Без пианино, гитары сможешь ли ты свободно отдаться музыке? Твоей
статуе необходимы уши и нос, вот тогда ты свободно ищешь улыбку. Запреты,
ограничения, правила шлифуют, оттачивают культуру, благодаря им так
утонченно изысканны ее плоды. За толстыми стенами моего замка душевная жизнь
богаче, чем у подонков на пустыре.
Добровольные и недобровольные обязательства -- вот отличие свободы от
принуждения, с любовью или без любви, но мы обязаны поклониться королю.
Желающий подняться повыше или собрать духовное сокровище согласен на
принуждения. Ты следуешь обряду, он стеснил тебя и устремил вверх. Глядя со
стороны, как самозабвенно играют другие дети, огорченный ребенок требует,
чтобы и его научили правилам игры, он тоже хочет играть, а значит, жить.
Грустно тому, кого не зовет в храм вечерний благовест. Поет рожок, но не для
тебя побудка, а твой счастливый приятель кричит: "Слышишь, меня зовут!"

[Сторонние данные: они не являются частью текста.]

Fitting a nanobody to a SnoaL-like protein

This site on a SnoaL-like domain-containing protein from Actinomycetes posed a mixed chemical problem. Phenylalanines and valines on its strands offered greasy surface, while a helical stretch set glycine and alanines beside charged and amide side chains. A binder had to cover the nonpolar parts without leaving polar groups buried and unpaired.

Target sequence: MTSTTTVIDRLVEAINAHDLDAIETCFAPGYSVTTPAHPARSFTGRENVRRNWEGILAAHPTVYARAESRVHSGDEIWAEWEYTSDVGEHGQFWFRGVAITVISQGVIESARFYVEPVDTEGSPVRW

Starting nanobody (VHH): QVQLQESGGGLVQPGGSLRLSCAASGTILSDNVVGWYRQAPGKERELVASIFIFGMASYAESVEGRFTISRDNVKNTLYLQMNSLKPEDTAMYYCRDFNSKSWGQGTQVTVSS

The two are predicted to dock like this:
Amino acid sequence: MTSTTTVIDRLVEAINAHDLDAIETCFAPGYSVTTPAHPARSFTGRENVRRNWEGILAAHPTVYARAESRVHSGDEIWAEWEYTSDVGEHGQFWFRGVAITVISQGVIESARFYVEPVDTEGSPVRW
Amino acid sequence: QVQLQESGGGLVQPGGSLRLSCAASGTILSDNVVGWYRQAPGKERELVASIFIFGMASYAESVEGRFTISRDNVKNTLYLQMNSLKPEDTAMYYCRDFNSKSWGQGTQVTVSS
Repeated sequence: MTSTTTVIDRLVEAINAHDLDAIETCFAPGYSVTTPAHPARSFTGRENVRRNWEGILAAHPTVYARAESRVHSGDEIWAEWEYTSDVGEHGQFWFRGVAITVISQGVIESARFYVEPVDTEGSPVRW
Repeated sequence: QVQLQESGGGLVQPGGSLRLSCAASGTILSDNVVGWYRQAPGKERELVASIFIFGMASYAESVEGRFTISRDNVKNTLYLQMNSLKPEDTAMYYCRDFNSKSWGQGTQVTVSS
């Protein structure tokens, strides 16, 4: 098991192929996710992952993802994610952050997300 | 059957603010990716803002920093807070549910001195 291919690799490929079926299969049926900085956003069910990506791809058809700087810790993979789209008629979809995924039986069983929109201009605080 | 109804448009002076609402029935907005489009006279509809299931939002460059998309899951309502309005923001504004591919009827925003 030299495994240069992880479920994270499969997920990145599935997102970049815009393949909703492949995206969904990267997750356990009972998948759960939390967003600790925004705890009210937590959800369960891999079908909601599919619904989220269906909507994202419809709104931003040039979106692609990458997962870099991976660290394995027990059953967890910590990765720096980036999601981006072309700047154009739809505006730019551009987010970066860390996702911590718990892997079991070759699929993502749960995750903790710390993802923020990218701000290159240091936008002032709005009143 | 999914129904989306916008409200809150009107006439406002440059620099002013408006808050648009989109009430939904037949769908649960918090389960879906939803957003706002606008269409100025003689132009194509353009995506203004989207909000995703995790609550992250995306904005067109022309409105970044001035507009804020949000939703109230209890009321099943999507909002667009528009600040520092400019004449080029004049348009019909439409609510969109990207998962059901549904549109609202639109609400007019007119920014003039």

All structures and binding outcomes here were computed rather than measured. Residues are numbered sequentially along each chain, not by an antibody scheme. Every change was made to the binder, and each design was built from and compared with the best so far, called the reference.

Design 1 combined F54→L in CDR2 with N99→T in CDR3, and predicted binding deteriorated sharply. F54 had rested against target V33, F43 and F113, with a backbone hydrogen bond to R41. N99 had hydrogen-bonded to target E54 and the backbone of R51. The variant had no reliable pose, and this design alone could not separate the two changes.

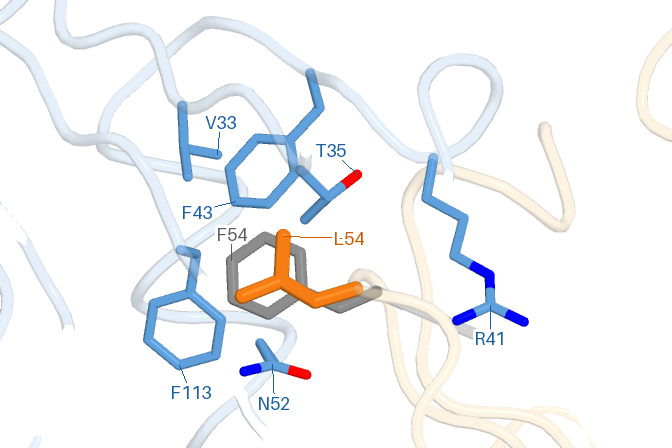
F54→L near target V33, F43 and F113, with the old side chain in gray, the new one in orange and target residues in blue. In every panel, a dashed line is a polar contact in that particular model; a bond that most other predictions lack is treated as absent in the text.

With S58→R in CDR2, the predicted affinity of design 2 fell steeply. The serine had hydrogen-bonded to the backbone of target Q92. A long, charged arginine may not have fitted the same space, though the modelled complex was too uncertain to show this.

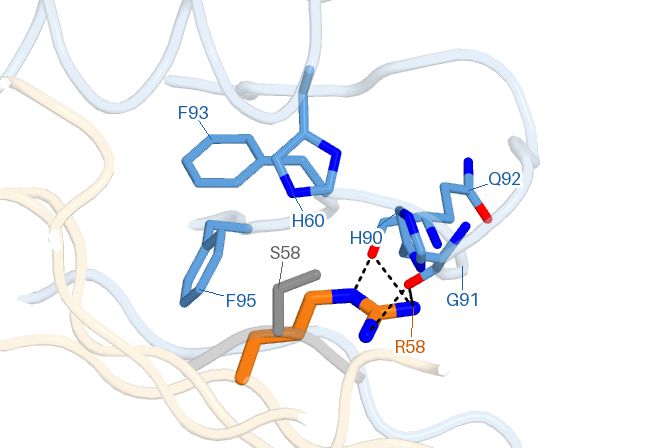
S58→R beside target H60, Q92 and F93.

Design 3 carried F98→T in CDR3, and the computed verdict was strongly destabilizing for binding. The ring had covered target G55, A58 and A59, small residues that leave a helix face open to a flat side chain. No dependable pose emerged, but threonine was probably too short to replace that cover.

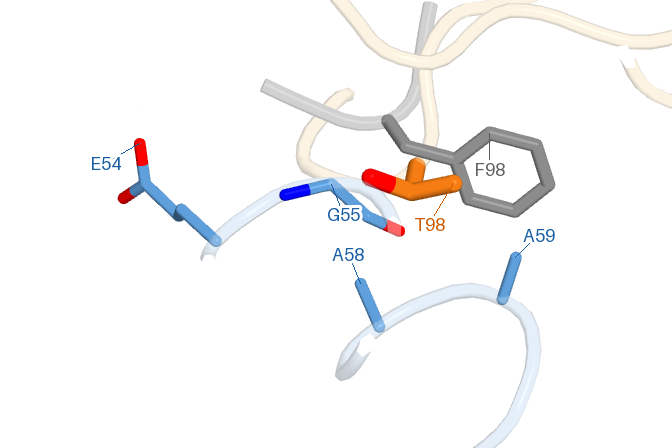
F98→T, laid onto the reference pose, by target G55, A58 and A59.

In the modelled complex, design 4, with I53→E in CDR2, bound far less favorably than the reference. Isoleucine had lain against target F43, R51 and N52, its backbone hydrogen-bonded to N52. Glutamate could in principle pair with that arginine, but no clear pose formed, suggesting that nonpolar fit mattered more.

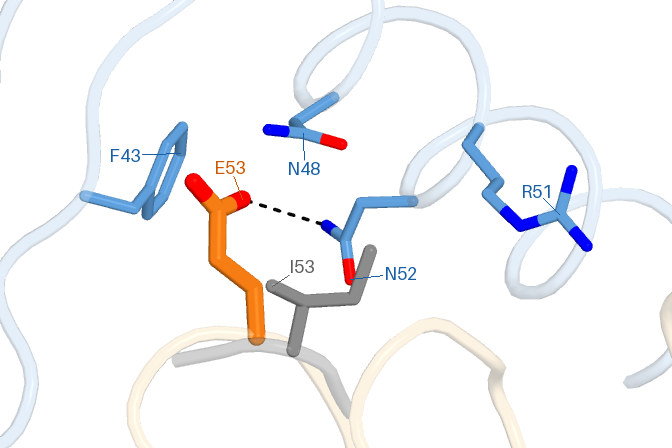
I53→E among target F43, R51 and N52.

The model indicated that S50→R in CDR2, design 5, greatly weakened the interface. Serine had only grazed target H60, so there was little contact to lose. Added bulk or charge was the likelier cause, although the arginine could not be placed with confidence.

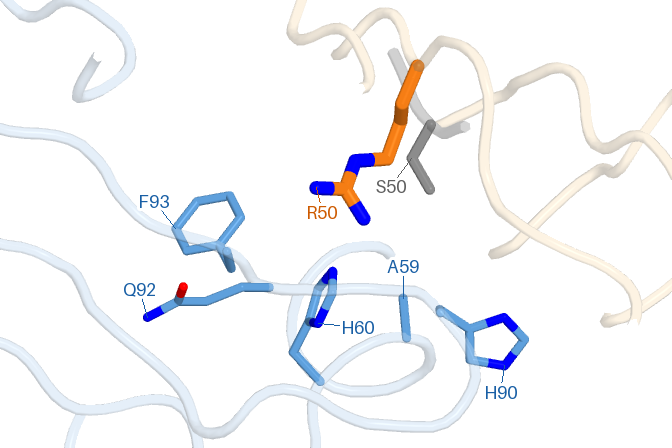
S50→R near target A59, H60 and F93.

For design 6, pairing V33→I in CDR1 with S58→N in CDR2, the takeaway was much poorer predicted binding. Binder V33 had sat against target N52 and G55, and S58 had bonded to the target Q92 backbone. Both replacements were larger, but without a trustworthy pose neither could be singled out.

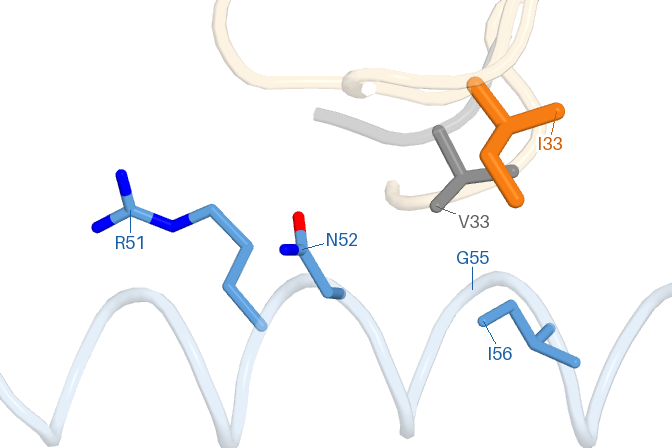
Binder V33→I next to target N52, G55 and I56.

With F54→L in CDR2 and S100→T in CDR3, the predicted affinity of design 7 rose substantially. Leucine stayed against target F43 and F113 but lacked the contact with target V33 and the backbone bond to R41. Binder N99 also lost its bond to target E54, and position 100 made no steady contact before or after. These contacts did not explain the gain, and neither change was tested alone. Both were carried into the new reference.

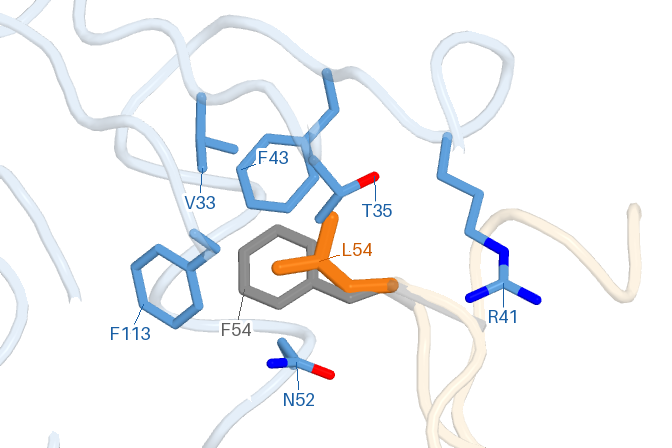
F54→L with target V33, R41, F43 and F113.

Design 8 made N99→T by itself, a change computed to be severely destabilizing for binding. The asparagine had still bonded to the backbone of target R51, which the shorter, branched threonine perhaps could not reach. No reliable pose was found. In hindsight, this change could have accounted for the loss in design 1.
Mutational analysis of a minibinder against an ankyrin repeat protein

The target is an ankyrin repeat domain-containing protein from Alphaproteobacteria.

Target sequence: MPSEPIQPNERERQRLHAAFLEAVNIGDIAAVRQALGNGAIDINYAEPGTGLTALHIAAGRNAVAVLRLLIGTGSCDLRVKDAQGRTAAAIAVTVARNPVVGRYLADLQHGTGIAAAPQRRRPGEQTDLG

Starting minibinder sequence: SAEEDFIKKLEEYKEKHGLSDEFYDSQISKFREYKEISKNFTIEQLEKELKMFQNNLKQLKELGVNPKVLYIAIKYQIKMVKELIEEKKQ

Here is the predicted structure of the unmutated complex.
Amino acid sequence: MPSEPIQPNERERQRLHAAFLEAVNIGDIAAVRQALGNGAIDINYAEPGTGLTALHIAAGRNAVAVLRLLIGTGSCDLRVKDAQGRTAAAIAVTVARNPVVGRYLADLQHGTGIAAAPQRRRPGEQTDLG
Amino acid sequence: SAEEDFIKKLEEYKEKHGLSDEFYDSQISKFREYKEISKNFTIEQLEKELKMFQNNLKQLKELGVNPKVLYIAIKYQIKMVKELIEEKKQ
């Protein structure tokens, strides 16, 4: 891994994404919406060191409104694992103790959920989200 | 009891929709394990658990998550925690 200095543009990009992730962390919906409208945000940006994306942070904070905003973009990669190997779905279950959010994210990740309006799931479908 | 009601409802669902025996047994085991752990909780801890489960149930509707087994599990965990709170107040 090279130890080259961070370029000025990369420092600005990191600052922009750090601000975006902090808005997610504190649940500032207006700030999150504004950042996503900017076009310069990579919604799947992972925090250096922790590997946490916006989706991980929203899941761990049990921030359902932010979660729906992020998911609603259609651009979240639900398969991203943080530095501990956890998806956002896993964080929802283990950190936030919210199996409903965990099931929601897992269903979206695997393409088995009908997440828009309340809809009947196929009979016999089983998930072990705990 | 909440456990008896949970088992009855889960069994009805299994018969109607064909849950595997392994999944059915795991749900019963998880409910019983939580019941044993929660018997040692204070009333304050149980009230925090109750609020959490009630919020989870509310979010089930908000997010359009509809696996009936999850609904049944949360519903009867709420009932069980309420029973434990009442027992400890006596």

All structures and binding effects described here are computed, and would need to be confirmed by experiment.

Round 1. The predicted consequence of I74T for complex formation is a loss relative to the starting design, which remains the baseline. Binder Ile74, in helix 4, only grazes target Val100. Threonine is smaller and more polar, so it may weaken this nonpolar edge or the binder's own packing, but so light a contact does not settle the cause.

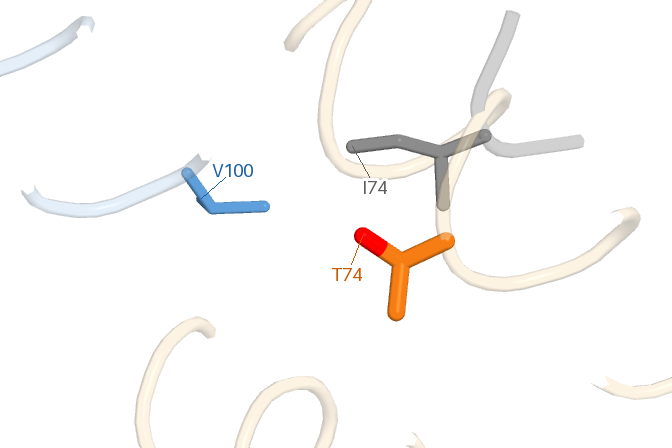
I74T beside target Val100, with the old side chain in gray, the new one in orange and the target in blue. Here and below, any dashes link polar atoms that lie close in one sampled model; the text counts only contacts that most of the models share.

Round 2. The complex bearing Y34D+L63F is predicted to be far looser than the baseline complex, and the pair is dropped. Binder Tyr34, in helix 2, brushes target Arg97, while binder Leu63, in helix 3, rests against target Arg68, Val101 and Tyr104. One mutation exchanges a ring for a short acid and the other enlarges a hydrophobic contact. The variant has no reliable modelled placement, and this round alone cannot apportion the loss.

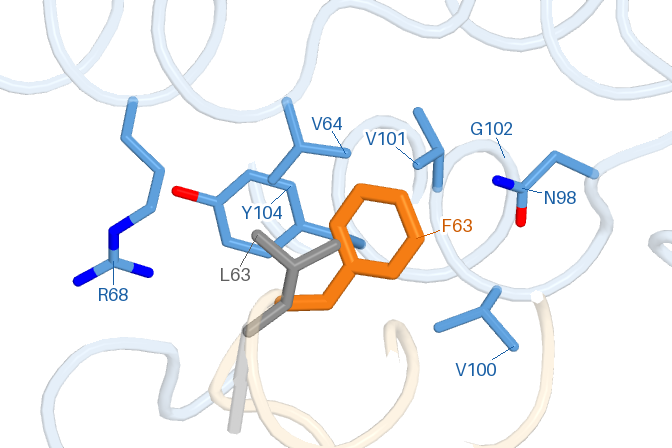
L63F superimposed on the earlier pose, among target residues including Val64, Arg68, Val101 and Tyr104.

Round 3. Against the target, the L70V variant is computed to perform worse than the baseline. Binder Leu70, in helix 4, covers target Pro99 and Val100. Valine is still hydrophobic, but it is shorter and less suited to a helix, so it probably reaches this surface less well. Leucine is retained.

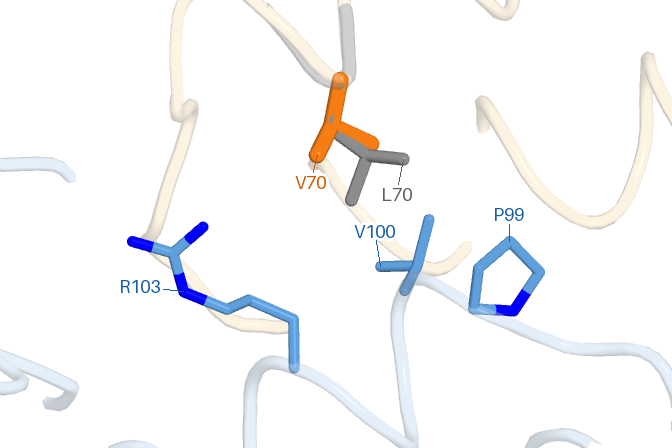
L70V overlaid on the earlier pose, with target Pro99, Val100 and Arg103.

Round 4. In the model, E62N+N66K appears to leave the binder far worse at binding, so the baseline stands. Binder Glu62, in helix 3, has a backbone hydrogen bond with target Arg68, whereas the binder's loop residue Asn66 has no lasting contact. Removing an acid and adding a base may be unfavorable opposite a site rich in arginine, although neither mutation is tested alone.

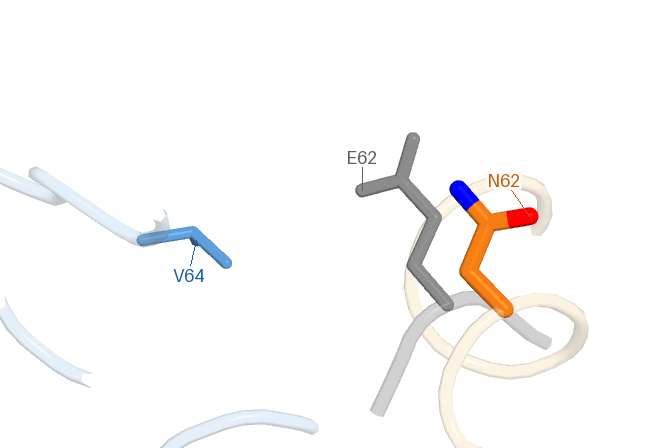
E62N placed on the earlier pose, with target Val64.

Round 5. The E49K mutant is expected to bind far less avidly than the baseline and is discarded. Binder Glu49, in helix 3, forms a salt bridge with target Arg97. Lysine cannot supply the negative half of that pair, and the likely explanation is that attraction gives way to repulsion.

Глухое раздражение и скука -- спутники тех, для кого нет ни благовеста, ни
пения рожка. Они свободны, они вне жизни.
LXXXIV
Не стоит смешивать слова разных языков, хотя, верю, тебе так недостает
прилагательного, чтобы передать яркую зелень ячменного поля, а у твоего
соседа оно есть. Но слово только знак. "Жена у меня красивая", -- сказал ты,
но разве кто-то понял, как ты любишь ее? "Мой друг так скромен", -- сказал
я, но разве кто-то узнал, как я к нему привязан? Мы не передали и малой
толики того, что живит нас. Мы определили, как определили бы неодушевленный
предмет.
Есть на свете народы, которые как качественное ценят иные, чем мы,
качества, которые ищут имя совсем иной картине, что увиделась им сквозь
общую для нас всех вещность мира. И они нашли имя своей кар
тине. Можно найти особое слово и для беспричинной тоски, что щемит
вдруг сердце на пороге дома, когда садится солнце, меркнет свет и впереди
лишь потемки с тусклой луной, тоска эта сродни страху перед смертью: как
быстро сонное детское дыхание становится прерывистым дыханием болезни,
похожим на последние усилия усталости, карабкающейся в гору, слыша его, тебе
становится так же страшно: а что, если твой малыш не захочет карабкаться
дальше? -- и тебе так хочется взять его за руку и помочь. И вот ты это свое
нажитое умещаешь в одно слово, им начинают пользоваться, и оно становится
родовым наследием твоего народа.
Но передал ты всем нам уже известное. Мой язык не стремится передать
цветущую полноту качества, в нем нет слова, обозначающего "розовый цветок",
зато он умеет сплетать слова и ловить тебя их сетью. Слова моего языка не
представят воочию женского лица, но красоту его ты угадаешь по тому, как у
тебя вдруг захолонет сердце, будто от глотка ледяной воды в зной.
Так дорожи возможностями, которыми одарила тебя душа твоего народа,
дорожи умением сплетать слова, как плетут ивовые корзины и рыболовные сети.